Terraform Skill for Claude

Comprehensive Terraform and OpenTofu guidance covering testing, modules, CI/CD, and production patterns. Based on terraform-best-practices.com and enterprise experience.

When to Use This Skill

Activate this skill when:

  • Creating new Terraform or OpenTofu configurations or modules
  • Setting up testing infrastructure for IaC code
  • Deciding between testing approaches (validate, plan, frameworks)
  • Structuring multi-environment deployments
  • Implementing CI/CD for infrastructure-as-code
  • Reviewing or refactoring existing Terraform/OpenTofu projects
  • Choosing between module patterns or state management approaches

Don't use this skill for:

  • Basic Terraform/OpenTofu syntax questions (Claude knows this)
  • Provider-specific API reference (link to docs instead)
  • Cloud platform questions unrelated to Terraform/OpenTofu

Core Principles

1. Code Structure Philosophy

Module Hierarchy:

TypeWhen to UseScope
Resource ModuleSingle logical group of connected resourcesVPC + subnets, Security group + rules
Infrastructure ModuleCollection of resource modules for a purposeMultiple resource modules in one region/account
CompositionComplete infrastructureSpans multiple regions/accounts

Hierarchy: Resource → Resource Module → Infrastructure Module → Composition

Directory Structure:

environments/        # Environment-specific configurations
├── prod/
├── staging/
└── dev/

modules/            # Reusable modules
├── networking/
├── compute/
└── data/

examples/           # Module usage examples (also serve as tests)
├── complete/
└── minimal/

Key principle from terraform-best-practices.com:

  • Separate environments (prod, staging) from modules (reusable components)
  • Use examples/ as both documentation and integration test fixtures
  • Keep modules small and focused (single responsibility)
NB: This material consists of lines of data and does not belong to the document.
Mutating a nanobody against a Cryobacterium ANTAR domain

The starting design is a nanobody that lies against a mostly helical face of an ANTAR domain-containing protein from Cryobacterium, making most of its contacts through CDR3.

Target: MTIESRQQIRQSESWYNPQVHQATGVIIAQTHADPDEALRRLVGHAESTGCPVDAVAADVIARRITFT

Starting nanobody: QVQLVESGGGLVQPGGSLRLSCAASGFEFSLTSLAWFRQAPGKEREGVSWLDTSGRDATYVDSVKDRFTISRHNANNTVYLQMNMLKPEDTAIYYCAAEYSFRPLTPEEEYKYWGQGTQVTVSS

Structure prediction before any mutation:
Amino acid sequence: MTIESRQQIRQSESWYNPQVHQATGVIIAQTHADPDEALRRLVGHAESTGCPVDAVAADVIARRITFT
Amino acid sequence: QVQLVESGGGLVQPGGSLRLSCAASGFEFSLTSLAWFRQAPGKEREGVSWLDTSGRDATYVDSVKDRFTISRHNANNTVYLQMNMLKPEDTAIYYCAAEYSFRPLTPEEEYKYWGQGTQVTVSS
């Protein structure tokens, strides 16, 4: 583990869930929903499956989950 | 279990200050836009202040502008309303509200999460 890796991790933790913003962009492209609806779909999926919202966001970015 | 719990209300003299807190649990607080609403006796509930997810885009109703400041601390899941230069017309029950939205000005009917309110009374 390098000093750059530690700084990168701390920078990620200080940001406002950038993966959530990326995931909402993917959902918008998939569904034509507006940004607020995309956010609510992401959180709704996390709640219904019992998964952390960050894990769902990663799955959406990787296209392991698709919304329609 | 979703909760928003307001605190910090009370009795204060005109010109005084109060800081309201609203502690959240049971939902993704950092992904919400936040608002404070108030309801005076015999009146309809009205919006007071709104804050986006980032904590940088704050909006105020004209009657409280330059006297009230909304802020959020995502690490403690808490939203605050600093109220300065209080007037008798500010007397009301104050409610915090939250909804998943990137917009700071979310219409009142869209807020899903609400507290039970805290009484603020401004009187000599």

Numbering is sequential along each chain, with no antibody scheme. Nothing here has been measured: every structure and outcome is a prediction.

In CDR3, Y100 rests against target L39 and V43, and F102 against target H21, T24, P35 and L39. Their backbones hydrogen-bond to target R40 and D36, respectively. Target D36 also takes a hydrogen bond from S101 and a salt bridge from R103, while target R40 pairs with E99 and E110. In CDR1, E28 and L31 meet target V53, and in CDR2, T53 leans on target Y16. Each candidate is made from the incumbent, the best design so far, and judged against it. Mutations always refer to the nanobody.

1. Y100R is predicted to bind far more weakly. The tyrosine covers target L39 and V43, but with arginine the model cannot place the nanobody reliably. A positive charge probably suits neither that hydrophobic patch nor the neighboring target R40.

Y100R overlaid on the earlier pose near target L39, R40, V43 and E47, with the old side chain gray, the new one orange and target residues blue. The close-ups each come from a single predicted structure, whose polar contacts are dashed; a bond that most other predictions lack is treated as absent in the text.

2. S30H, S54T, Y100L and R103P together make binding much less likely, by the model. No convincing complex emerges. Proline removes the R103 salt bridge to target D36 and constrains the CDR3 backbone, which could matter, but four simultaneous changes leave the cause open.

For detailed module architecture, see: Code Patterns: Module Types & Hierarchy

2. Naming Conventions

Resources:

# Good: Descriptive, contextual
resource "aws_instance" "web_server" { }
resource "aws_s3_bucket" "application_logs" { }

# Good: "this" for singleton resources (only one of that type)
resource "aws_vpc" "this" { }
resource "aws_security_group" "this" { }

# Avoid: Generic names for non-singletons
resource "aws_instance" "main" { }
resource "aws_s3_bucket" "bucket" { }

Singleton Resources:

Use "this" when your module creates only one resource of that type:

✅ DO:

resource "aws_vpc" "this" {}           # Module creates one VPC
resource "aws_security_group" "this" {}  # Module creates one SG

❌ DON'T use "this" for multiple resources:

resource "aws_subnet" "this" {}  # If creating multiple subnets

Use descriptive names when creating multiple resources of the same type.

Variables:

# Prefix with context when needed
var.vpc_cidr_block          # Not just "cidr"
var.database_instance_class # Not just "instance_class"

Files:

  • main.tf - Primary resources
  • variables.tf - Input variables
  • outputs.tf - Output values
  • versions.tf - Provider versions
  • data.tf - Data sources (optional)

Testing Strategy Framework

Decision Matrix: Which Testing Approach?

Your SituationRecommended ApproachToolsCost
Quick syntax checkStatic analysisterraform validate, fmtFree
Pre-commit validationStatic + lintvalidate, tflint, trivy, checkovFree
Terraform 1.6+, simple logicNative test frameworkBuilt-in terraform testFree-Low
Pre-1.6, or Go expertiseIntegration testingTerratestLow-Med
Security/compliance focusPolicy as codeOPA, SentinelFree
Cost-sensitive workflowMock providers (1.7+)Native tests + mockingFree
Multi-cloud, complexFull integrationTerratest + real infraMed-High

Testing Pyramid for Infrastructure

        /\
       /  \          End-to-End Tests (Expensive)
      /____\         - Full environment deployment
     /      \        - Production-like setup
    /________\
   /          \      Integration Tests (Moderate)
  /____________\     - Module testing in isolation
 /              \    - Real resources in test account
/________________\   Static Analysis (Cheap)
                     - validate, fmt, lint
                     - Security scanning

Native Test Best Practices (1.6+)

Before generating test code:

  1. Validate schemas with Terraform MCP:

    Search provider docs → Get resource schema → Identify block types
    
  2. Choose correct command mode:

    • command = plan - Fast, for input validation
    • command = apply - Required for computed values and set-type blocks
  3. Handle set-type blocks correctly:

    • Cannot index with [0]
    • Use for expressions to iterate
    • Or use command = apply to materialize

Common patterns:

  • S3 encryption rules: set (use for expressions)
  • Lifecycle transitions: set (use for expressions)
  • IAM policy statements: set (use for expressions)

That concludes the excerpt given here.